:: WORK TO COMPLETE ::
Write out, word for word, every line from the one containing "HC and LC mark" through the final line of the records.

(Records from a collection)
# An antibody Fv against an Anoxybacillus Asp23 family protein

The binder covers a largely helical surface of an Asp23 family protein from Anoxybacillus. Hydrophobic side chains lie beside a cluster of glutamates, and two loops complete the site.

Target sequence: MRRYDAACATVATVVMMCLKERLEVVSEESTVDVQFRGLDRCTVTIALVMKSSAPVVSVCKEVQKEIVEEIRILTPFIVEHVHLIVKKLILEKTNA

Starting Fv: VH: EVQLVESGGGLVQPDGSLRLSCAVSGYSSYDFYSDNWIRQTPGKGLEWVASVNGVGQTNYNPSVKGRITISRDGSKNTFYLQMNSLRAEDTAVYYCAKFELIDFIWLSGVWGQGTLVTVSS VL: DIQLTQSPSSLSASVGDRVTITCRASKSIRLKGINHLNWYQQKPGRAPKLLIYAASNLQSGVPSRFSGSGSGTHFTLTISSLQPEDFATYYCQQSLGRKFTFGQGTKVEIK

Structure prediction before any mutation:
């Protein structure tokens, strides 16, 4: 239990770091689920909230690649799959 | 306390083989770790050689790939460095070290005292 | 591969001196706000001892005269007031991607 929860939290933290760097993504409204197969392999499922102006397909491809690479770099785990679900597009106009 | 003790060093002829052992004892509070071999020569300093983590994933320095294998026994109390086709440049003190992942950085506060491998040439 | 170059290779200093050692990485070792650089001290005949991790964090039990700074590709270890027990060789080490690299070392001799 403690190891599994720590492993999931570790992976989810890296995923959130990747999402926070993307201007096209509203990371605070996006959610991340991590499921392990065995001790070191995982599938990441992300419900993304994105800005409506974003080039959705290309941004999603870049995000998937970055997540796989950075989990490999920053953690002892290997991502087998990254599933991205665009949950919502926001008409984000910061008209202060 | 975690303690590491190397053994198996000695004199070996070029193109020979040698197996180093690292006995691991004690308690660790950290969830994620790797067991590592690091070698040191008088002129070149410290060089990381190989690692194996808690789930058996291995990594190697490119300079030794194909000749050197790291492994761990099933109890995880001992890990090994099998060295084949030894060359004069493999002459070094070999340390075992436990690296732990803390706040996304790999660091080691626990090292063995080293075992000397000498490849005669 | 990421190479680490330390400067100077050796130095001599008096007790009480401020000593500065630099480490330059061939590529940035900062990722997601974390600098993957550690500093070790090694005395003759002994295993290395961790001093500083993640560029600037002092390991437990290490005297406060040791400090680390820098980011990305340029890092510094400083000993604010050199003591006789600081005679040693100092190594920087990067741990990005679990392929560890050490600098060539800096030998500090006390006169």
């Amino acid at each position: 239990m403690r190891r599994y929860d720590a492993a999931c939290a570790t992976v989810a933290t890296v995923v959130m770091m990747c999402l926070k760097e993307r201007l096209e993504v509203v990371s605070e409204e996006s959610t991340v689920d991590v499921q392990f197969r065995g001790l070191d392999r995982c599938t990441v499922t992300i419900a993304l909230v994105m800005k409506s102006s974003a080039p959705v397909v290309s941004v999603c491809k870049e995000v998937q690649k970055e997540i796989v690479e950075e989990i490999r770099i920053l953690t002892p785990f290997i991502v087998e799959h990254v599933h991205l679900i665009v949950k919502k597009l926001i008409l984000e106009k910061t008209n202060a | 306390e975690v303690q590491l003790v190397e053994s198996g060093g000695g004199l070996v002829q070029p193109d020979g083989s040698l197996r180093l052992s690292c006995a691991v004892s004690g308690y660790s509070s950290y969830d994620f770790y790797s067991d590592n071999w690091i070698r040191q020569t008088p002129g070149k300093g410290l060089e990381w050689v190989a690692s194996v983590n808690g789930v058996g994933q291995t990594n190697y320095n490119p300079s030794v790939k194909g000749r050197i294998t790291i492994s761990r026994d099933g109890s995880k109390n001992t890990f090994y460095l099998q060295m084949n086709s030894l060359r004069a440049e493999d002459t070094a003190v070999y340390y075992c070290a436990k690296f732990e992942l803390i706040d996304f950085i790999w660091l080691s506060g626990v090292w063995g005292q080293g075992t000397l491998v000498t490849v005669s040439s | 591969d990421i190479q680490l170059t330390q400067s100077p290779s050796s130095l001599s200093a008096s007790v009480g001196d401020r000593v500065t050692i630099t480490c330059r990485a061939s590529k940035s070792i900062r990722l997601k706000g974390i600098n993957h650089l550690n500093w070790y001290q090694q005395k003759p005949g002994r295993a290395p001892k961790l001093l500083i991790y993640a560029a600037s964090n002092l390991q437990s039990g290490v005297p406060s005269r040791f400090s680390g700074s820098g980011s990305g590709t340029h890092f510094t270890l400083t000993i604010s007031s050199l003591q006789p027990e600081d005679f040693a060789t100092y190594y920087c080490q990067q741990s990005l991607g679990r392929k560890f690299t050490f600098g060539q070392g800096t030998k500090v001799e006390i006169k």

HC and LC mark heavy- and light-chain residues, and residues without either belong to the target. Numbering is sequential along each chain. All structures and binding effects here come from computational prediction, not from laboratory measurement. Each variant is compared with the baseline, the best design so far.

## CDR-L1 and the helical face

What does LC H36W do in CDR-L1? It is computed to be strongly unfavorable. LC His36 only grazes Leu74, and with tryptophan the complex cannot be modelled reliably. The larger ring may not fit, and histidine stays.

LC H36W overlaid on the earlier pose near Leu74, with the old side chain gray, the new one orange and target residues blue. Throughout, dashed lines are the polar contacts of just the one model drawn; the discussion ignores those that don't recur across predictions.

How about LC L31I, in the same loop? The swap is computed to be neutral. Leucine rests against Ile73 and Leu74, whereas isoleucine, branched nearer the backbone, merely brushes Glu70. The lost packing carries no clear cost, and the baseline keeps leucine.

:: WORKED SOLUTION ::
HC and LC mark heavy- and light-chain residues, and residues without either belong to the target. Numbering is sequential along each chain. All structures and binding effects here come from computational prediction, not from laboratory measurement. Each variant is compared with the baseline, the best design so far.

## CDR-L1 and the helical face

What does LC H36W do in CDR-L1? It is computed to be strongly unfavorable. LC His36 only grazes Leu74, and with tryptophan the complex cannot be modelled reliably. The larger ring may not fit, and histidine stays.

LC H36W overlaid on the earlier pose near Leu74, with the old side chain gray, the new one orange and target residues blue. Throughout, dashed lines are the polar contacts of just the one model drawn; the discussion ignores those that don't recur across predictions.

How about LC L31I, in the same loop? The swap is computed to be neutral. Leucine rests against Ile73 and Leu74, whereas isoleucine, branched nearer the backbone, merely brushes Glu70. The lost packing carries no clear cost, and the baseline keeps leucine.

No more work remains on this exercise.